What to produce
Whenever the word "first" turns up in a line below, that line should be copied.

Data section
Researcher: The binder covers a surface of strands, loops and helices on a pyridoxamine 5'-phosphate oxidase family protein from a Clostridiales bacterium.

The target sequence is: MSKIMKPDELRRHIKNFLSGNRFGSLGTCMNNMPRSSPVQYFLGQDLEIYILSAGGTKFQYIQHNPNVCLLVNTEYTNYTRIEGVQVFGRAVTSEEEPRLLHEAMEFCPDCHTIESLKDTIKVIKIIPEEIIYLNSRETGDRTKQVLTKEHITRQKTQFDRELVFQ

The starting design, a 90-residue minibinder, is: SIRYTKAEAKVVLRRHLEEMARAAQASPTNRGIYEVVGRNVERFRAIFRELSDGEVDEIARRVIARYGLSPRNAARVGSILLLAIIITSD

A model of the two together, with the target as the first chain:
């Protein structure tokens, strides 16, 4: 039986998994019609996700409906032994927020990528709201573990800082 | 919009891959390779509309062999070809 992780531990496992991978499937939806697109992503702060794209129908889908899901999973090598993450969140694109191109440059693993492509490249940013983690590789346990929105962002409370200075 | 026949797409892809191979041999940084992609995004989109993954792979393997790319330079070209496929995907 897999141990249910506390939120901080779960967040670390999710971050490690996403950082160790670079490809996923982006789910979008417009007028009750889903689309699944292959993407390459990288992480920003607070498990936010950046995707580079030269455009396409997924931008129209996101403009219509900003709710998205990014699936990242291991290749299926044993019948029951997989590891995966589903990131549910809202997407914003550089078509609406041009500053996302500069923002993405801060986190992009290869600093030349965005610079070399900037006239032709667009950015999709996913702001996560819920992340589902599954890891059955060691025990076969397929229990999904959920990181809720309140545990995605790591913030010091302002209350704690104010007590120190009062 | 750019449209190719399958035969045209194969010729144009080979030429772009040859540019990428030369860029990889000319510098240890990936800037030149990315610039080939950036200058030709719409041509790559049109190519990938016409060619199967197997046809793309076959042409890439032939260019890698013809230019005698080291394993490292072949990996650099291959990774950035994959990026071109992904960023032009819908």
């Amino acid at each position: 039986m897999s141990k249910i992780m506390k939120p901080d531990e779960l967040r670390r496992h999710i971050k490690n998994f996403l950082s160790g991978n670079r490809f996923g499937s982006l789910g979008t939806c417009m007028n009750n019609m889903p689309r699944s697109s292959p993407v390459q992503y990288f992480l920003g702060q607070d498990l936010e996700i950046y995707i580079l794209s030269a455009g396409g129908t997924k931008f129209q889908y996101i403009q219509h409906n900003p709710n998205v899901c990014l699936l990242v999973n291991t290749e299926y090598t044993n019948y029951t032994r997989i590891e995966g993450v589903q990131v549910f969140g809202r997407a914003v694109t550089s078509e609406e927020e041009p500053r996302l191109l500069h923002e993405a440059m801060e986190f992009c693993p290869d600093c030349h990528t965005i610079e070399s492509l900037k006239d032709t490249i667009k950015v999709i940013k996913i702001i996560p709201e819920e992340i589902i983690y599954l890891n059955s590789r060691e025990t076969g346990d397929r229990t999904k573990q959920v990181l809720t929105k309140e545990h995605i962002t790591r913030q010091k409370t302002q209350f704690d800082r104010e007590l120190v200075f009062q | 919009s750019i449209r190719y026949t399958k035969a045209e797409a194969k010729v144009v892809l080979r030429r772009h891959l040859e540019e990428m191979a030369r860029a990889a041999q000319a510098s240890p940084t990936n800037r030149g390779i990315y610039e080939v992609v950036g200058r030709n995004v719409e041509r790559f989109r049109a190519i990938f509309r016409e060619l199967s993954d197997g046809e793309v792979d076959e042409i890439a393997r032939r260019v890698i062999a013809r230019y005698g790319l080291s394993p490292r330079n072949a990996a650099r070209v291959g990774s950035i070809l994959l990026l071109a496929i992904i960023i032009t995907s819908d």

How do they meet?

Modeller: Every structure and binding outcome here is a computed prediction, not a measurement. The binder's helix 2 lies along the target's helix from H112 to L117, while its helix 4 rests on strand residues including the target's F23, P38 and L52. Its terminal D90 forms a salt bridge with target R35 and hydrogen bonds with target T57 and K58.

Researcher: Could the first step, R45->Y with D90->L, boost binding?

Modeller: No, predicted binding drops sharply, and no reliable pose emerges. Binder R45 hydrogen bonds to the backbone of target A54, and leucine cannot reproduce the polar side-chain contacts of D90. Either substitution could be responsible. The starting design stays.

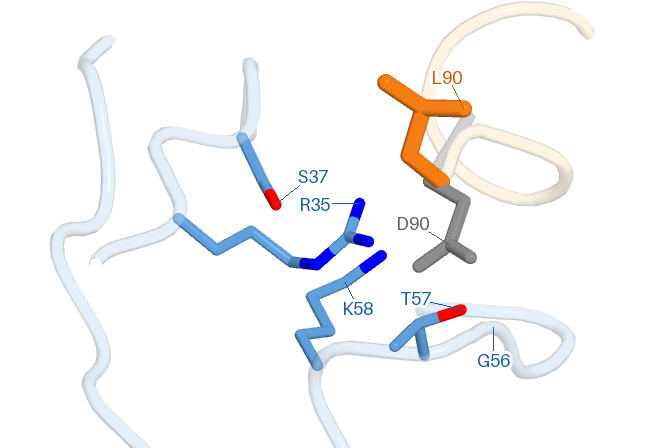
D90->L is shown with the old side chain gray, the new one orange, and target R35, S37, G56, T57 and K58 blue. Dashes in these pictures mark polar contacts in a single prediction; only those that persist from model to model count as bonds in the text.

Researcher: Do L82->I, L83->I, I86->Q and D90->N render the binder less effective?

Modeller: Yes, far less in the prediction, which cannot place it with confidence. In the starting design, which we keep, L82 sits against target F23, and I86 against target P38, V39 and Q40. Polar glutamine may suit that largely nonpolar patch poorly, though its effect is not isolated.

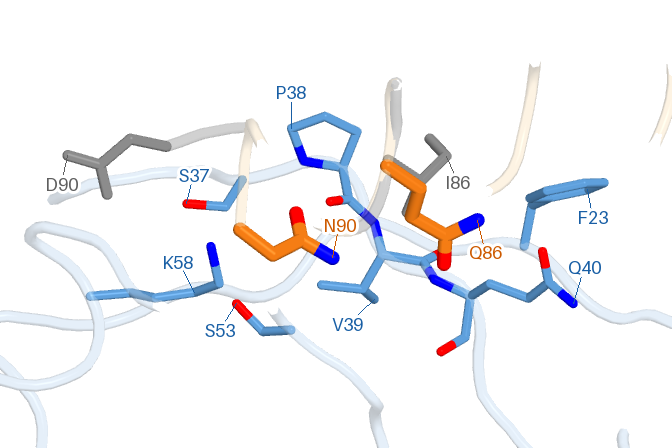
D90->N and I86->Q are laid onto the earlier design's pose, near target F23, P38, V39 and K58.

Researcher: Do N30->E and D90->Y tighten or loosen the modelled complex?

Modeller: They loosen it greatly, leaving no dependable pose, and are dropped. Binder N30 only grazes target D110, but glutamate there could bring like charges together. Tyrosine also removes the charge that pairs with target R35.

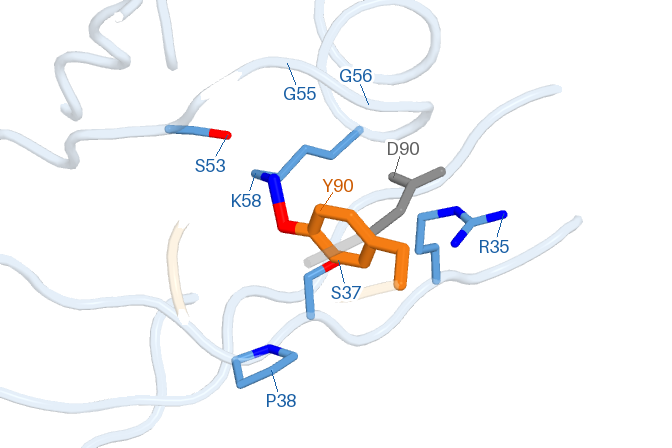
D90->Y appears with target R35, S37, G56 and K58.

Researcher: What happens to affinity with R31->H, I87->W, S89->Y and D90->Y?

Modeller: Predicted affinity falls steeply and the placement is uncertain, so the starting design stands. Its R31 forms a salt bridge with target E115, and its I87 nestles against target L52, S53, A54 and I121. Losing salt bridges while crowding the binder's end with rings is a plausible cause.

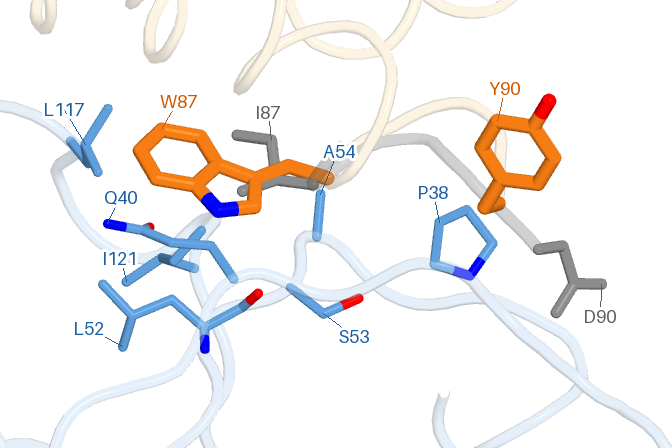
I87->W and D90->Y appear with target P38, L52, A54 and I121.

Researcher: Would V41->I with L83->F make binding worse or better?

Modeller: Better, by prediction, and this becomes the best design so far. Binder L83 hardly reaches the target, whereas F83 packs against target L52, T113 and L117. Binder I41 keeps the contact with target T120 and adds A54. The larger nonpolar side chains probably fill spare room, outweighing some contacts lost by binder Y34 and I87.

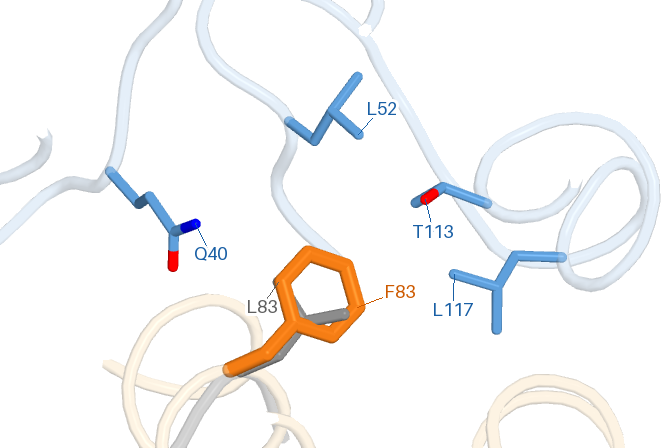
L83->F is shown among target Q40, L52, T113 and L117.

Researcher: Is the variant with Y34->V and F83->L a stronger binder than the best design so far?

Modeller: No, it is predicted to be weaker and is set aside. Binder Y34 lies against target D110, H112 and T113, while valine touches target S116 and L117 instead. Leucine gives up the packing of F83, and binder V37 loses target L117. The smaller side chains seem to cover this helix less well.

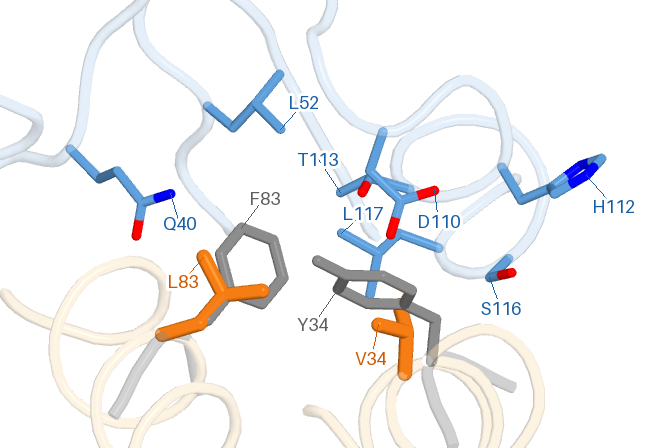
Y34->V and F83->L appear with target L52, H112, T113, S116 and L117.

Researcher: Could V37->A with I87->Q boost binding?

Answer
A model of the two together, with the target as the first chain:
Researcher: Could the first step, R45->Y with D90->L, boost binding?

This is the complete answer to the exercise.